Large amounts of data stored as electronic records allow multiple post-hoc analyses, which in many cases were not foreseen at the beginning of a study. The potential for analysis is constantly growing and recently has increased dramatically with the development of high-throughput sequencing and genotyping technologies. More than one million genetic variants of an individual may be determined within hours—and even the full genetic sequence within weeks . Such technical advances expose participants to a new class of risk different from the physical harm usually considered in ethical reviews [4,5]. Release of genetic information could lead to uninsurability, unemployability, discrimination, and the breakdown of family relationships by unintentionally demonstrating missing or unknown relatedness. Moreover, participants usually do not get any direct benefit from the research. All of these concerns raise the question: are IC procedures still in accordance with the currently accepted ethical standards of autonomy, beneficence, and non-maleficence?
- Genetic cohort studies storing biological materials hold great promise for medical research, but also present new problems that are profoundly different from the classical clinical trial for which informed consent was developed.
- The classical risk/benefit analysis of physical harm doesn't take into account new threats to the individual such as uninsurability, unemployability, genetic discrimination, or disruption of family relationships.
- Traditional informed consent may therefore no longer be appropriate when dealing with long-term studies using biological materials.
- Informed consent should be seen as an ongoing process between researcher and participant, and not just as a once-and-for-all decision.
- Research following the initial storage of samples needs to be likewise explained and may be announced using new communication methods.
There is pressure to harmonize different views, since a shared ethical and legal framework is still missing and approaches vary greatly [6–8]. A wide spectrum of opinions exists: Some researchers believe that available sample collections do not need any further consent, even for large-scale genotyping , while some institutional review boards recommend the destruction of samples immediately after testing (MW, personal observation).
Unfortunately, in current practice, the only moment when a person is really able to make a choice about participating in clinical research is when they sign the IC form. At this moment, the balance of power between overall research goals and individual interests should find equilibrium. As a study participant, however, one also has the right to know who owns the data, who guarantees proper handling, who will have further access to the data, and what security measures are in place. And all these concerns arise against a background in which the research questions themselves may rapidly change with the advancement of technical knowledge . Any further genetic analysis may in fact severely compromise individual interests and autonomous choice, particularly if the individual is not fully aware of the very nature of the generated data and the implications of its use (or potential abuse). A stepwise informed consent should therefore be considered in accordance with the Council for International Organizations of Medical Sciences guidelines, one of the first to define IC not as a finite time step, but as an ongoing process  (Figure 1). Also, UNESCO's International Declaration on Human Genetic Data states that “clear, balanced, adequate and appropriate information shall be provided to the person whose prior, free, informed and express consent is sought” . This goal seems to be largely in contrast with procedures in current genomic studies. Since this kind of detailed information is difficult to provide, a frequently favored approach is to ask for a broad consent .
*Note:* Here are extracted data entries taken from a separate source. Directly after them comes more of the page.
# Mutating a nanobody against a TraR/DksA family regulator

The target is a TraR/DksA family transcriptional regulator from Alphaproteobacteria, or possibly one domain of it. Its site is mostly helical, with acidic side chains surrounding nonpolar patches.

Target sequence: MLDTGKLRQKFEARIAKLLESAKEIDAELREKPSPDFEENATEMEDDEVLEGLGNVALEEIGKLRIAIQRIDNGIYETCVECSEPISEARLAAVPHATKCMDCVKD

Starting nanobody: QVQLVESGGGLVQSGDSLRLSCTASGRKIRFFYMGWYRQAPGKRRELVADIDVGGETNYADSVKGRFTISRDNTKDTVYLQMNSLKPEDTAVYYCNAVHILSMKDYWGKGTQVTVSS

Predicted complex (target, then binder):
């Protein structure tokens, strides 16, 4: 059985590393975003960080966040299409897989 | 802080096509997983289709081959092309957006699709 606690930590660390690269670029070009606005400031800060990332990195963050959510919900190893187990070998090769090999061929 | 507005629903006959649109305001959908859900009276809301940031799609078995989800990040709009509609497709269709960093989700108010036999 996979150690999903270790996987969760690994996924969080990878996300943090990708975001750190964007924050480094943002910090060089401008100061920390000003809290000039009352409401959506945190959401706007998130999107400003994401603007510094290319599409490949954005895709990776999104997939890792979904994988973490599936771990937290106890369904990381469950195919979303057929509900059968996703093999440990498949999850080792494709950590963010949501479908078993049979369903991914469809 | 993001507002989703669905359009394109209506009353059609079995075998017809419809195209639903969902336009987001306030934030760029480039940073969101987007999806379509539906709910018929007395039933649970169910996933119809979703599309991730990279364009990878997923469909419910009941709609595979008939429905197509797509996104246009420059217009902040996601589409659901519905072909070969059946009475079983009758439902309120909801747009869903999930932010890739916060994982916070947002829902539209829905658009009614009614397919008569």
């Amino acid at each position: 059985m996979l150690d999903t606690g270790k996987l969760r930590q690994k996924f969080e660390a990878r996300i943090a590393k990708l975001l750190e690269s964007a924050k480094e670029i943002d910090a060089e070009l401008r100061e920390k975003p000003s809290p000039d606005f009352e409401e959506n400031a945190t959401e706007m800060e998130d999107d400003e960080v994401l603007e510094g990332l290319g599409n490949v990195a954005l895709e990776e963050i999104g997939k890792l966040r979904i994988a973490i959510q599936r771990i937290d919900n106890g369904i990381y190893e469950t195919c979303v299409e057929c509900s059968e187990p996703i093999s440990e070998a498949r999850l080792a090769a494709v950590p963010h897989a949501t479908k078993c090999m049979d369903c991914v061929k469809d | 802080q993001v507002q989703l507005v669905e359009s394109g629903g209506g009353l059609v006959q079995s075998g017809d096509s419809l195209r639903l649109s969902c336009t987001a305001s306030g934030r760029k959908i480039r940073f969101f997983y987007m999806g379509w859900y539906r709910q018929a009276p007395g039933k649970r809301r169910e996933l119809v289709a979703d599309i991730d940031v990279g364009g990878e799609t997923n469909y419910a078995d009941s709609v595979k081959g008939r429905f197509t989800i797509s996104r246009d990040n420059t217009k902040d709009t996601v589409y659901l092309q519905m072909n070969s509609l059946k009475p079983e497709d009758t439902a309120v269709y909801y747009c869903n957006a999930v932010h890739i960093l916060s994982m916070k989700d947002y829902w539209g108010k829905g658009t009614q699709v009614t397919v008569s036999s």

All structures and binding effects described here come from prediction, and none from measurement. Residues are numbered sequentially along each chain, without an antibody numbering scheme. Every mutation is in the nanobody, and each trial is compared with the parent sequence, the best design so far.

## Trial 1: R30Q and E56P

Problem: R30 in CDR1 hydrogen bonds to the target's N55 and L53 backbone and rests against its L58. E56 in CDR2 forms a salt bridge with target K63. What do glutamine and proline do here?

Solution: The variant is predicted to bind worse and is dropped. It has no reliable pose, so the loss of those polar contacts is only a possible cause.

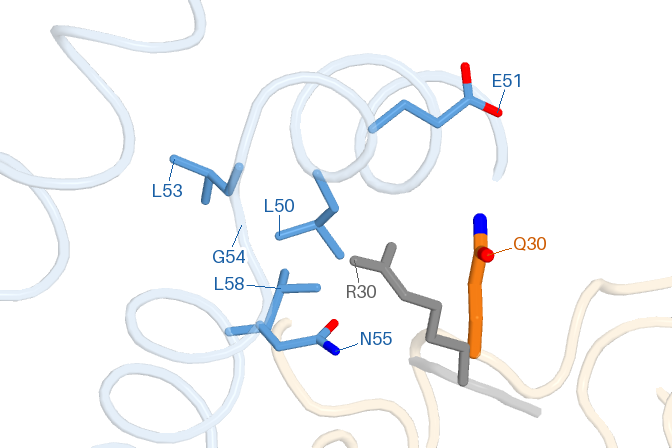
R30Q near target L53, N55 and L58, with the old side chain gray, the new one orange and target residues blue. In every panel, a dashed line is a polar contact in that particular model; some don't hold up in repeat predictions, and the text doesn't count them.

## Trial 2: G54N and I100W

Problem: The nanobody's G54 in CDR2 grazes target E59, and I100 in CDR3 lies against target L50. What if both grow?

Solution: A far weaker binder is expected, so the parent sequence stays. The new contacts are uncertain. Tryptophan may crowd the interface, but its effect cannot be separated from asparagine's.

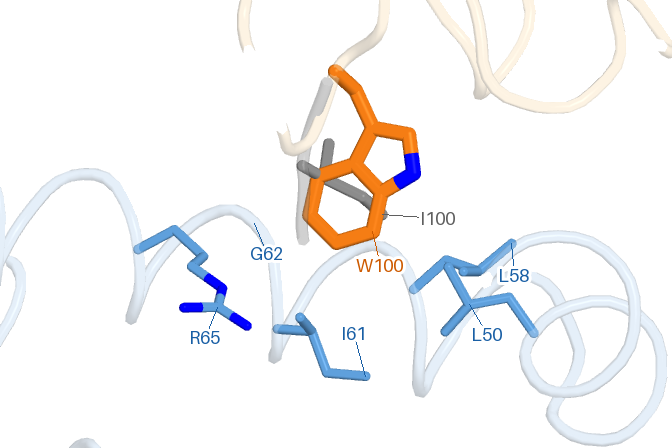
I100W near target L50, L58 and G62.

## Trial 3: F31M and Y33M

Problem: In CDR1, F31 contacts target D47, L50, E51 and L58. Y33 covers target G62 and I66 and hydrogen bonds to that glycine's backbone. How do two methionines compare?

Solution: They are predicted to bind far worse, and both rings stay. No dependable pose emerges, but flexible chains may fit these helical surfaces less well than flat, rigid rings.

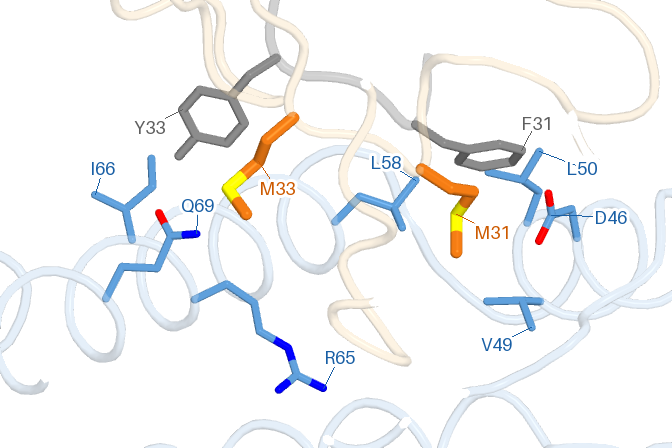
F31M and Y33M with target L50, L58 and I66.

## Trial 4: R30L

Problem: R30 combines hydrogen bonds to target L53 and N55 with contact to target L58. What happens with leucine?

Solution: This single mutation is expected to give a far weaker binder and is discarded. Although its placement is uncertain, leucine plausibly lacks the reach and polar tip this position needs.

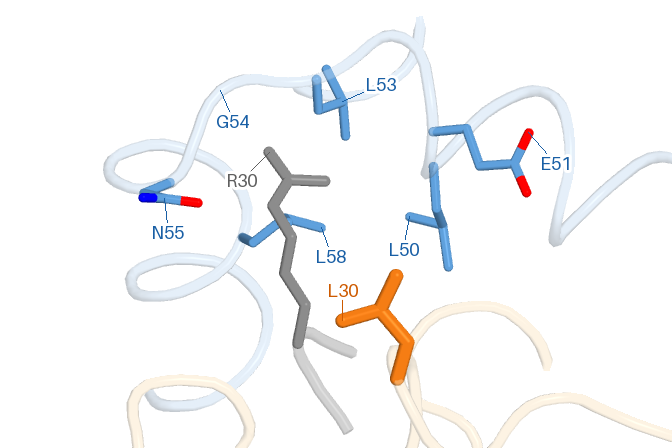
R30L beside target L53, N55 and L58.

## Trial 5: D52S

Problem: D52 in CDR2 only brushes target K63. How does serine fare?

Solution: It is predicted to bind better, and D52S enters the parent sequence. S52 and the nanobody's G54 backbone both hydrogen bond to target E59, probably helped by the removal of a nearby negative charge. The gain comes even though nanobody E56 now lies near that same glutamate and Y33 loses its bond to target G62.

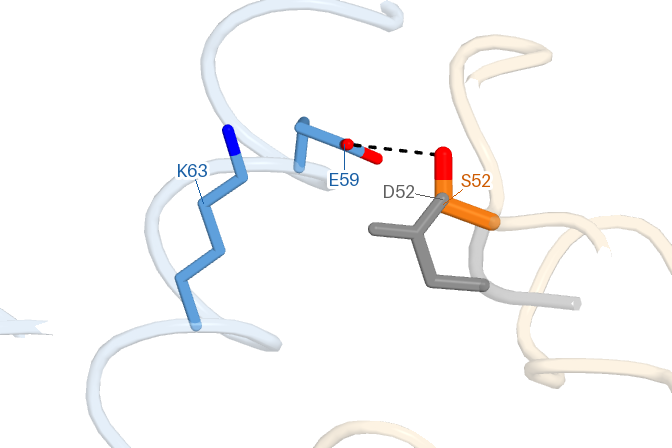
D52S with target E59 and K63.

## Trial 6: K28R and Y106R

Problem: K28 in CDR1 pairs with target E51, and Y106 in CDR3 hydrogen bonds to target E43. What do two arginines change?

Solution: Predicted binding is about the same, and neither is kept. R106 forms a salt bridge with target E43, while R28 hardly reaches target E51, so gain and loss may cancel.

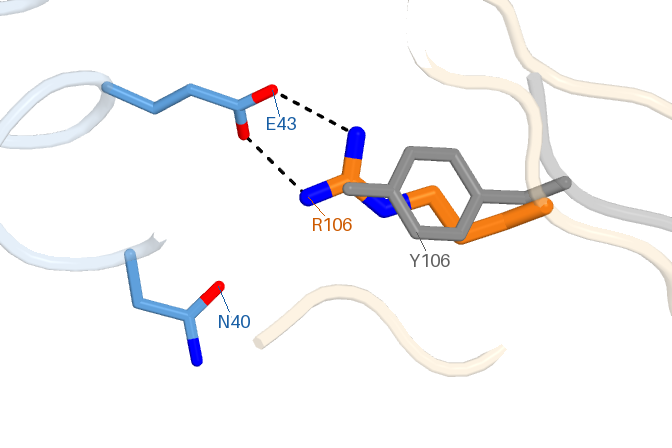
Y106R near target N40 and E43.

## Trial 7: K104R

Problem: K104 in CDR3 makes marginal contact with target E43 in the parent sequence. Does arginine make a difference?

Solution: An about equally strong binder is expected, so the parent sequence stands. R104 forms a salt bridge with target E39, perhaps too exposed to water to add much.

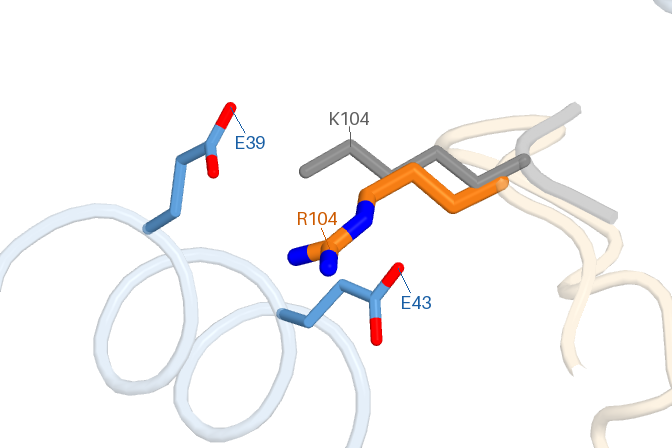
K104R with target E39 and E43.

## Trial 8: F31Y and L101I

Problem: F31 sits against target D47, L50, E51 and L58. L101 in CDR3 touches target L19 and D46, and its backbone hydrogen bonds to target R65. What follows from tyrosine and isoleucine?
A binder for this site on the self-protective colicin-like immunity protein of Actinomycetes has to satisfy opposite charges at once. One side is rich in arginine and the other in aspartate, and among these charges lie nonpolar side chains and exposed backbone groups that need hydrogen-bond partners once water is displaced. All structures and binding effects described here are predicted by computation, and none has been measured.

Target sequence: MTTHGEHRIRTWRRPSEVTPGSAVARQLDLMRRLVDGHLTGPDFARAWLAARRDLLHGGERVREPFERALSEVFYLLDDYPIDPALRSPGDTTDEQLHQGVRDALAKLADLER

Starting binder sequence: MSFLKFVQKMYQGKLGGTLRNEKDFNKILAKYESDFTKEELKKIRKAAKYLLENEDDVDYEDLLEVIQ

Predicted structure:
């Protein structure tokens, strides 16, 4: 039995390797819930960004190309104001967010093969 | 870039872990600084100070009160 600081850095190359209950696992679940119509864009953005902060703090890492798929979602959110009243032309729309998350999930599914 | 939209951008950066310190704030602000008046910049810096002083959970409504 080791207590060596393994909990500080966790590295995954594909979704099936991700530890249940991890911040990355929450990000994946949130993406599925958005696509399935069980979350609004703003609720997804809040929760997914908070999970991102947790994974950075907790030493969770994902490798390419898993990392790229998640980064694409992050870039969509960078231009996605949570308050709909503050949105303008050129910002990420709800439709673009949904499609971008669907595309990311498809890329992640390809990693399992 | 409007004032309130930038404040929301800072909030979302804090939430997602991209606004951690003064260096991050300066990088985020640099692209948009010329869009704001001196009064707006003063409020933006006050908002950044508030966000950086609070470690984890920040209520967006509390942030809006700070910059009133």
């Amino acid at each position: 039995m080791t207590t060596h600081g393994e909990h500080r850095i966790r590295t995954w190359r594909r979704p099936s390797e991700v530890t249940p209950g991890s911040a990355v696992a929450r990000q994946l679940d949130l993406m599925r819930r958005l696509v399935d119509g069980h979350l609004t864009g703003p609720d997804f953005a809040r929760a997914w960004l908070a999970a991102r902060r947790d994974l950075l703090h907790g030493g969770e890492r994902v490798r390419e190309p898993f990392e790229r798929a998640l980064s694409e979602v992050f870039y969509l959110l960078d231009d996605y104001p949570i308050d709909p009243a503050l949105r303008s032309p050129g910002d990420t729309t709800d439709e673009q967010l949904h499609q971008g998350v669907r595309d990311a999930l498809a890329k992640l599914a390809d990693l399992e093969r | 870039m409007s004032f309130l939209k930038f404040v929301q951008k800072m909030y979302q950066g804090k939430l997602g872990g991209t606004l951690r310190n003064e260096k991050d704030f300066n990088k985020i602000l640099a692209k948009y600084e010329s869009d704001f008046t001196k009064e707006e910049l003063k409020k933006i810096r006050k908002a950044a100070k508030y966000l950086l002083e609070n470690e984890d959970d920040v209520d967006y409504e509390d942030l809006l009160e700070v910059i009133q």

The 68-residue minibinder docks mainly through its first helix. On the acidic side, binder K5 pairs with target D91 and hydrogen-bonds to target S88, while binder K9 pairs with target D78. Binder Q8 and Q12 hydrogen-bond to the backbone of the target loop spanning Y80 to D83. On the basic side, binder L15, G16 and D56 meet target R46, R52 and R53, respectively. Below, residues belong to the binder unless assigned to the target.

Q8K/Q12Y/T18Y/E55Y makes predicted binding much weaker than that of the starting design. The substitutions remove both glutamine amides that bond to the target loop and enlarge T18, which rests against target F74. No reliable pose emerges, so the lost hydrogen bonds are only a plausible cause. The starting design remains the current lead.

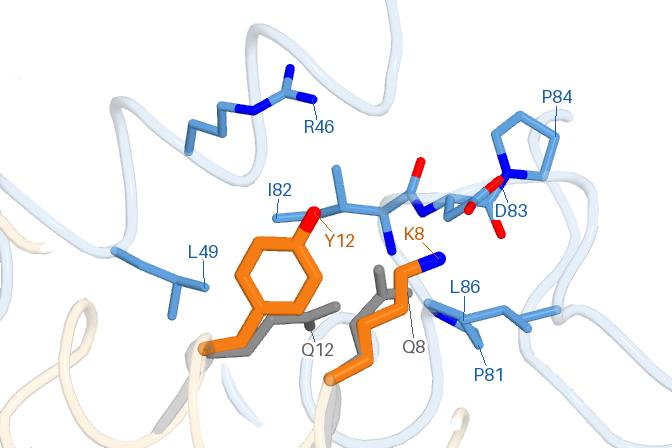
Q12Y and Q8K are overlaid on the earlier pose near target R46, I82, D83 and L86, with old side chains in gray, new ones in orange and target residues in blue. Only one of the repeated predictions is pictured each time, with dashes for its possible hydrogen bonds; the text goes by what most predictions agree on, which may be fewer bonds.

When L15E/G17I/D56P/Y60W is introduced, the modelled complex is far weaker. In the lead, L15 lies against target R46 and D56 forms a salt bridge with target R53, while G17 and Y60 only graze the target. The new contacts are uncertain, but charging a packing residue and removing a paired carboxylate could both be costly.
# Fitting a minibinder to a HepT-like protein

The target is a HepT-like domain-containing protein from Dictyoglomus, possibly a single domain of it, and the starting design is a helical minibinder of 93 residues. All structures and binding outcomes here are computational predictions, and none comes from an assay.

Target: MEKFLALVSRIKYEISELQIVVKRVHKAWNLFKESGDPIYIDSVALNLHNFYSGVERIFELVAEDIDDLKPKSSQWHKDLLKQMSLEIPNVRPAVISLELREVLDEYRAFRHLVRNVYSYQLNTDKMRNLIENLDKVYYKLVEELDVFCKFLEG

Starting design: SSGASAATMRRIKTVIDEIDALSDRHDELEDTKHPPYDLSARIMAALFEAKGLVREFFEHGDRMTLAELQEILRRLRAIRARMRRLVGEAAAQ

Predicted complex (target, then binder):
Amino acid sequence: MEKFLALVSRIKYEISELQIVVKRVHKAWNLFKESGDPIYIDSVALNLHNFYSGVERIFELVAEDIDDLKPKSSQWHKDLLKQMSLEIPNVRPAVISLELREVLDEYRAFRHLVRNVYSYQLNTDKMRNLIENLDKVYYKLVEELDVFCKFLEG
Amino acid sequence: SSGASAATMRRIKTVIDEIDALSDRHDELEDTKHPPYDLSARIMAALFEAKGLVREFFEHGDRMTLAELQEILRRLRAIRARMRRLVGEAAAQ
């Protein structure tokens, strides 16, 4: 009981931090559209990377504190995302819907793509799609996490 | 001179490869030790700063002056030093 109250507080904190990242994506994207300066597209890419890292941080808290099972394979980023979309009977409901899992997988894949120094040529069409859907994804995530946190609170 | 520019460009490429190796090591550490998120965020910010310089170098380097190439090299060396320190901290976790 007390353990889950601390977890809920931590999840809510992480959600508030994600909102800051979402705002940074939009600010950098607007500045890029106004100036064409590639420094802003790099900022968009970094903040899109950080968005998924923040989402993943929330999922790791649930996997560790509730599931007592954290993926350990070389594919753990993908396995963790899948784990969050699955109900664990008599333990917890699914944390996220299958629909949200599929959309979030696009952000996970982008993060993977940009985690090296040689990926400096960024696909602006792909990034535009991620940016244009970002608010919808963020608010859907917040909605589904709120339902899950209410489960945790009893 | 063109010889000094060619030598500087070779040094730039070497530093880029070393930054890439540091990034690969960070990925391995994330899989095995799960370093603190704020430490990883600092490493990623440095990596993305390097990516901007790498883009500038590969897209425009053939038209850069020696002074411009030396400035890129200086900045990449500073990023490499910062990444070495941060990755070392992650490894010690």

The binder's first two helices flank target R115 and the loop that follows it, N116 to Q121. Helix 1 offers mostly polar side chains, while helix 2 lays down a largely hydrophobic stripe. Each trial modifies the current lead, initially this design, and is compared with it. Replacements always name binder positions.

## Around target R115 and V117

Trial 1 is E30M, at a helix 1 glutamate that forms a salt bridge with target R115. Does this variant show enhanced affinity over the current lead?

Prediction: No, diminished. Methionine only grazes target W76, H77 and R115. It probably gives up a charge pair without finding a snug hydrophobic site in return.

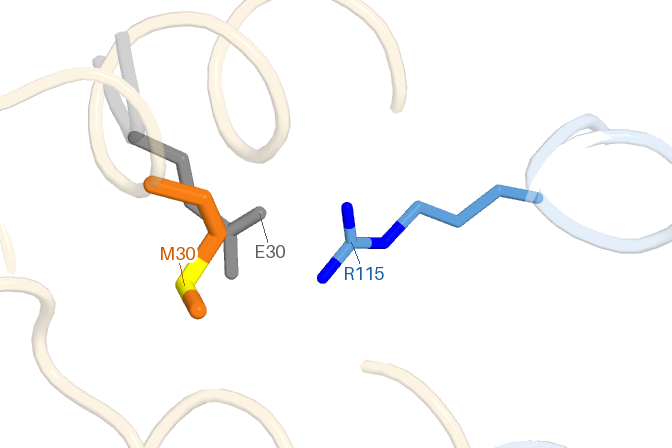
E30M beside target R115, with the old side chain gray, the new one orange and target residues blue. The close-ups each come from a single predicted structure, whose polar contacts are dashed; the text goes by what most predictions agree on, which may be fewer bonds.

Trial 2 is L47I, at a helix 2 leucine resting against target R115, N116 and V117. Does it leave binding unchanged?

But a more detailed analysis of the rationale behind broad consent shows that “broad consent” is seldom if ever justified . Although proponents of “broad consent” argue that individuals will maintain a right to withdraw from the study, this right seems to be more of a fig leaf than a true option. As the value of stored samples increases over time due to additional data being generated, a later withdrawal of consent is difficult; it would require not only removal of printed lists and questionnaires but also deletion of current computer files including backups as well as all samples and aliquots.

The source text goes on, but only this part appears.